■ **TRY IT**:
Here are some entries. Print them exactly as they are.

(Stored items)
Segment Open

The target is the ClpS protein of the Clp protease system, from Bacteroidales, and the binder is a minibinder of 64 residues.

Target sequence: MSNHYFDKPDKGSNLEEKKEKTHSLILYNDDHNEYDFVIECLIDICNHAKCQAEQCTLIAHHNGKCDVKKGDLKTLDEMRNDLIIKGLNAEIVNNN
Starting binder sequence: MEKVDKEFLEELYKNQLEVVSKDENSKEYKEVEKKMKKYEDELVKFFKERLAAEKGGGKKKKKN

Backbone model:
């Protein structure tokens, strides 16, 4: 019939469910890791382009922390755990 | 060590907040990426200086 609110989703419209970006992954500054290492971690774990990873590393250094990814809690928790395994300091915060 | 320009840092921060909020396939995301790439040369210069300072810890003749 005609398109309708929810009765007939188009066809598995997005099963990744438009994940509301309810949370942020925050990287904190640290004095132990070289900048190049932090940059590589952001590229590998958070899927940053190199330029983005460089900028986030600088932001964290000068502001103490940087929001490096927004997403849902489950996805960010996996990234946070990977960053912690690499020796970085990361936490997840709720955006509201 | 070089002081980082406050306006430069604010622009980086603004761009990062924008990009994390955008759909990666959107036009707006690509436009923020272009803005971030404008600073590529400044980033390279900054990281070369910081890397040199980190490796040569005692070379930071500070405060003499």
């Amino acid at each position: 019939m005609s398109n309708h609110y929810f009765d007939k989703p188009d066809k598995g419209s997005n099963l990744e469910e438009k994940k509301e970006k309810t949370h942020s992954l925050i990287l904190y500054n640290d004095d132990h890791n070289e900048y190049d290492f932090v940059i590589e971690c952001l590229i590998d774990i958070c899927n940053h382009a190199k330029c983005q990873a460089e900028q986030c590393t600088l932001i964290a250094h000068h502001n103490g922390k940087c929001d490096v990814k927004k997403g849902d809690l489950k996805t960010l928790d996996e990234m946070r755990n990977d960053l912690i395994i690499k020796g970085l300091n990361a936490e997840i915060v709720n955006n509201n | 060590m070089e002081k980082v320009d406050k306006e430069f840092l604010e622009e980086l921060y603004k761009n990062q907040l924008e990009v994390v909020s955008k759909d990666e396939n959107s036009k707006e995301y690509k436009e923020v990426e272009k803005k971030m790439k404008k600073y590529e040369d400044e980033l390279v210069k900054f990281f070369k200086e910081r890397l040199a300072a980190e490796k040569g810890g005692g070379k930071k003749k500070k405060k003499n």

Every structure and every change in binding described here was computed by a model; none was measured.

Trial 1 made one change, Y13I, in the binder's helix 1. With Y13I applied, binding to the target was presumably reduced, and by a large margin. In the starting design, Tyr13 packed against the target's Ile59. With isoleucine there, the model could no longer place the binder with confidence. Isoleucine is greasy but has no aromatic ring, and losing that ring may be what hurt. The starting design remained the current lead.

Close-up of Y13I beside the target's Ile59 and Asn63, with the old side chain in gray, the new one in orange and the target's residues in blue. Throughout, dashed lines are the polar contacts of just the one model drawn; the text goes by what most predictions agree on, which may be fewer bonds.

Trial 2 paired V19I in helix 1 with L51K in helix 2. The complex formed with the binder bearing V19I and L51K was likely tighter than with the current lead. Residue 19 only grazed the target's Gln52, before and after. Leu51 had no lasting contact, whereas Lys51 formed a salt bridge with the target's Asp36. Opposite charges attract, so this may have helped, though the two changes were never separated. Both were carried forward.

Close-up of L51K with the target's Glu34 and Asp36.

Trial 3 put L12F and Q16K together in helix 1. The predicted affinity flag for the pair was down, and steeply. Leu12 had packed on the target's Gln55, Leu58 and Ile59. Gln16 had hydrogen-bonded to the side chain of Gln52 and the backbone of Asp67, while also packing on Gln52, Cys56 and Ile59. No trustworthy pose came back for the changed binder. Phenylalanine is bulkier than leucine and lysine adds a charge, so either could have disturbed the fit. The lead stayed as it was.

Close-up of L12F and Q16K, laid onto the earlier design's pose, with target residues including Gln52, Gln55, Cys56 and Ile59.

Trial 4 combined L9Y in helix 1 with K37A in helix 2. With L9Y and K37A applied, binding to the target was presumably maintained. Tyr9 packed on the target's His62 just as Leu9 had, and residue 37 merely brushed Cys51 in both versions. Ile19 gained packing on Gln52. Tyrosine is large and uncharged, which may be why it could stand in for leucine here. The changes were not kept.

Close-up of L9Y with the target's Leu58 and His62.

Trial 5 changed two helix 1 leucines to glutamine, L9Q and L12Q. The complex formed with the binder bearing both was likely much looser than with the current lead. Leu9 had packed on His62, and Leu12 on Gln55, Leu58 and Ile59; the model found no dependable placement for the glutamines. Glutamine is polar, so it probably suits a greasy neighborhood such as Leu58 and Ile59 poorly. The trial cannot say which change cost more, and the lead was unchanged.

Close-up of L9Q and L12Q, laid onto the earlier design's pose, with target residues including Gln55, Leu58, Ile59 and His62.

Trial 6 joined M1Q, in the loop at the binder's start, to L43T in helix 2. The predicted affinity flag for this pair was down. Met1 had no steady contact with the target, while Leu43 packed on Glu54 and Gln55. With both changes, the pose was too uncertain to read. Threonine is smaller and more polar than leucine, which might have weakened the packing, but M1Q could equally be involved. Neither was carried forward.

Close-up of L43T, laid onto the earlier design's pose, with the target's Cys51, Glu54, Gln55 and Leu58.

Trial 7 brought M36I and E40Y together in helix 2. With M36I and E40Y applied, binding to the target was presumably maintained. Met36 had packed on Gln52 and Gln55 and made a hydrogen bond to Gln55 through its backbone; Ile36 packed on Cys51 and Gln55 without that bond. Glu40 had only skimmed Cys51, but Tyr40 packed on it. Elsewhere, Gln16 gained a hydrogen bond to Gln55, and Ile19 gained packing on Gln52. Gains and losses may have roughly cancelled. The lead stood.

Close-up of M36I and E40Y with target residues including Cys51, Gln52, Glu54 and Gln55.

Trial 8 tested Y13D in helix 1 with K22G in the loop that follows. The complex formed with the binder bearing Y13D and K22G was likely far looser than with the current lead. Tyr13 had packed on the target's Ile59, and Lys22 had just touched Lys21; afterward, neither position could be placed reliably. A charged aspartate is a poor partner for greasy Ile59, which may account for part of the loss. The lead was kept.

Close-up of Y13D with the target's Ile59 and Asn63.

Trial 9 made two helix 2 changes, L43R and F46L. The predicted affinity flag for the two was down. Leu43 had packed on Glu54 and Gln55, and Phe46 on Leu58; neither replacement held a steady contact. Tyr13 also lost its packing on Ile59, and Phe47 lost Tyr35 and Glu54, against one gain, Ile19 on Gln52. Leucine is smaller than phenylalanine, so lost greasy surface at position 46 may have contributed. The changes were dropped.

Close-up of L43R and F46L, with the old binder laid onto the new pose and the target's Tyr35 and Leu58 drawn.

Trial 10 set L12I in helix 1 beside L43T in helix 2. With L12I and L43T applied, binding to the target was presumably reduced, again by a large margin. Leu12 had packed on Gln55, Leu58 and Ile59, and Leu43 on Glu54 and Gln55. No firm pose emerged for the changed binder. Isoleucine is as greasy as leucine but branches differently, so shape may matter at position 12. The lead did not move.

Segment Closed

■ **SOLUTION FOR THIS EXERCISE**:
The target is the ClpS protein of the Clp protease system, from Bacteroidales, and the binder is a minibinder of 64 residues.

Target sequence: MSNHYFDKPDKGSNLEEKKEKTHSLILYNDDHNEYDFVIECLIDICNHAKCQAEQCTLIAHHNGKCDVKKGDLKTLDEMRNDLIIKGLNAEIVNNN
Starting binder sequence: MEKVDKEFLEELYKNQLEVVSKDENSKEYKEVEKKMKKYEDELVKFFKERLAAEKGGGKKKKKN

Backbone model:
């Protein structure tokens, strides 16, 4: 019939469910890791382009922390755990 | 060590907040990426200086 609110989703419209970006992954500054290492971690774990990873590393250094990814809690928790395994300091915060 | 320009840092921060909020396939995301790439040369210069300072810890003749 005609398109309708929810009765007939188009066809598995997005099963990744438009994940509301309810949370942020925050990287904190640290004095132990070289900048190049932090940059590589952001590229590998958070899927940053190199330029983005460089900028986030600088932001964290000068502001103490940087929001490096927004997403849902489950996805960010996996990234946070990977960053912690690499020796970085990361936490997840709720955006509201 | 070089002081980082406050306006430069604010622009980086603004761009990062924008990009994390955008759909990666959107036009707006690509436009923020272009803005971030404008600073590529400044980033390279900054990281070369910081890397040199980190490796040569005692070379930071500070405060003499």
């Amino acid at each position: 019939m005609s398109n309708h609110y929810f009765d007939k989703p188009d066809k598995g419209s997005n099963l990744e469910e438009k994940k509301e970006k309810t949370h942020s992954l925050i990287l904190y500054n640290d004095d132990h890791n070289e900048y190049d290492f932090v940059i590589e971690c952001l590229i590998d774990i958070c899927n940053h382009a190199k330029c983005q990873a460089e900028q986030c590393t600088l932001i964290a250094h000068h502001n103490g922390k940087c929001d490096v990814k927004k997403g849902d809690l489950k996805t960010l928790d996996e990234m946070r755990n990977d960053l912690i395994i690499k020796g970085l300091n990361a936490e997840i915060v709720n955006n509201n | 060590m070089e002081k980082v320009d406050k306006e430069f840092l604010e622009e980086l921060y603004k761009n990062q907040l924008e990009v994390v909020s955008k759909d990666e396939n959107s036009k707006e995301y690509k436009e923020v990426e272009k803005k971030m790439k404008k600073y590529e040369d400044e980033l390279v210069k900054f990281f070369k200086e910081r890397l040199a300072a980190e490796k040569g810890g005692g070379k930071k003749k500070k405060k003499n």

Every structure and every change in binding described here was computed by a model; none was measured.

Trial 1 made one change, Y13I, in the binder's helix 1. With Y13I applied, binding to the target was presumably reduced, and by a large margin. In the starting design, Tyr13 packed against the target's Ile59. With isoleucine there, the model could no longer place the binder with confidence. Isoleucine is greasy but has no aromatic ring, and losing that ring may be what hurt. The starting design remained the current lead.

Close-up of Y13I beside the target's Ile59 and Asn63, with the old side chain in gray, the new one in orange and the target's residues in blue. Throughout, dashed lines are the polar contacts of just the one model drawn; the text goes by what most predictions agree on, which may be fewer bonds.

Trial 2 paired V19I in helix 1 with L51K in helix 2. The complex formed with the binder bearing V19I and L51K was likely tighter than with the current lead. Residue 19 only grazed the target's Gln52, before and after. Leu51 had no lasting contact, whereas Lys51 formed a salt bridge with the target's Asp36. Opposite charges attract, so this may have helped, though the two changes were never separated. Both were carried forward.

Close-up of L51K with the target's Glu34 and Asp36.

Trial 3 put L12F and Q16K together in helix 1. The predicted affinity flag for the pair was down, and steeply. Leu12 had packed on the target's Gln55, Leu58 and Ile59. Gln16 had hydrogen-bonded to the side chain of Gln52 and the backbone of Asp67, while also packing on Gln52, Cys56 and Ile59. No trustworthy pose came back for the changed binder. Phenylalanine is bulkier than leucine and lysine adds a charge, so either could have disturbed the fit. The lead stayed as it was.

Close-up of L12F and Q16K, laid onto the earlier design's pose, with target residues including Gln52, Gln55, Cys56 and Ile59.

Trial 4 combined L9Y in helix 1 with K37A in helix 2. With L9Y and K37A applied, binding to the target was presumably maintained. Tyr9 packed on the target's His62 just as Leu9 had, and residue 37 merely brushed Cys51 in both versions. Ile19 gained packing on Gln52. Tyrosine is large and uncharged, which may be why it could stand in for leucine here. The changes were not kept.

Close-up of L9Y with the target's Leu58 and His62.

Trial 5 changed two helix 1 leucines to glutamine, L9Q and L12Q. The complex formed with the binder bearing both was likely much looser than with the current lead. Leu9 had packed on His62, and Leu12 on Gln55, Leu58 and Ile59; the model found no dependable placement for the glutamines. Glutamine is polar, so it probably suits a greasy neighborhood such as Leu58 and Ile59 poorly. The trial cannot say which change cost more, and the lead was unchanged.

Close-up of L9Q and L12Q, laid onto the earlier design's pose, with target residues including Gln55, Leu58, Ile59 and His62.

Trial 6 joined M1Q, in the loop at the binder's start, to L43T in helix 2. The predicted affinity flag for this pair was down. Met1 had no steady contact with the target, while Leu43 packed on Glu54 and Gln55. With both changes, the pose was too uncertain to read. Threonine is smaller and more polar than leucine, which might have weakened the packing, but M1Q could equally be involved. Neither was carried forward.

Close-up of L43T, laid onto the earlier design's pose, with the target's Cys51, Glu54, Gln55 and Leu58.

Trial 7 brought M36I and E40Y together in helix 2. With M36I and E40Y applied, binding to the target was presumably maintained. Met36 had packed on Gln52 and Gln55 and made a hydrogen bond to Gln55 through its backbone; Ile36 packed on Cys51 and Gln55 without that bond. Glu40 had only skimmed Cys51, but Tyr40 packed on it. Elsewhere, Gln16 gained a hydrogen bond to Gln55, and Ile19 gained packing on Gln52. Gains and losses may have roughly cancelled. The lead stood.

Close-up of M36I and E40Y with target residues including Cys51, Gln52, Glu54 and Gln55.

Trial 8 tested Y13D in helix 1 with K22G in the loop that follows. The complex formed with the binder bearing Y13D and K22G was likely far looser than with the current lead. Tyr13 had packed on the target's Ile59, and Lys22 had just touched Lys21; afterward, neither position could be placed reliably. A charged aspartate is a poor partner for greasy Ile59, which may account for part of the loss. The lead was kept.

Close-up of Y13D with the target's Ile59 and Asn63.

Trial 9 made two helix 2 changes, L43R and F46L. The predicted affinity flag for the two was down. Leu43 had packed on Glu54 and Gln55, and Phe46 on Leu58; neither replacement held a steady contact. Tyr13 also lost its packing on Ile59, and Phe47 lost Tyr35 and Glu54, against one gain, Ile19 on Gln52. Leucine is smaller than phenylalanine, so lost greasy surface at position 46 may have contributed. The changes were dropped.

Close-up of L43R and F46L, with the old binder laid onto the new pose and the target's Tyr35 and Leu58 drawn.

Trial 10 set L12I in helix 1 beside L43T in helix 2. With L12I and L43T applied, binding to the target was presumably reduced, again by a large margin. Leu12 had packed on Gln55, Leu58 and Ile59, and Leu43 on Glu54 and Gln55. No firm pose emerged for the changed binder. Isoleucine is as greasy as leucine but branches differently, so shape may matter at position 12. The lead did not move.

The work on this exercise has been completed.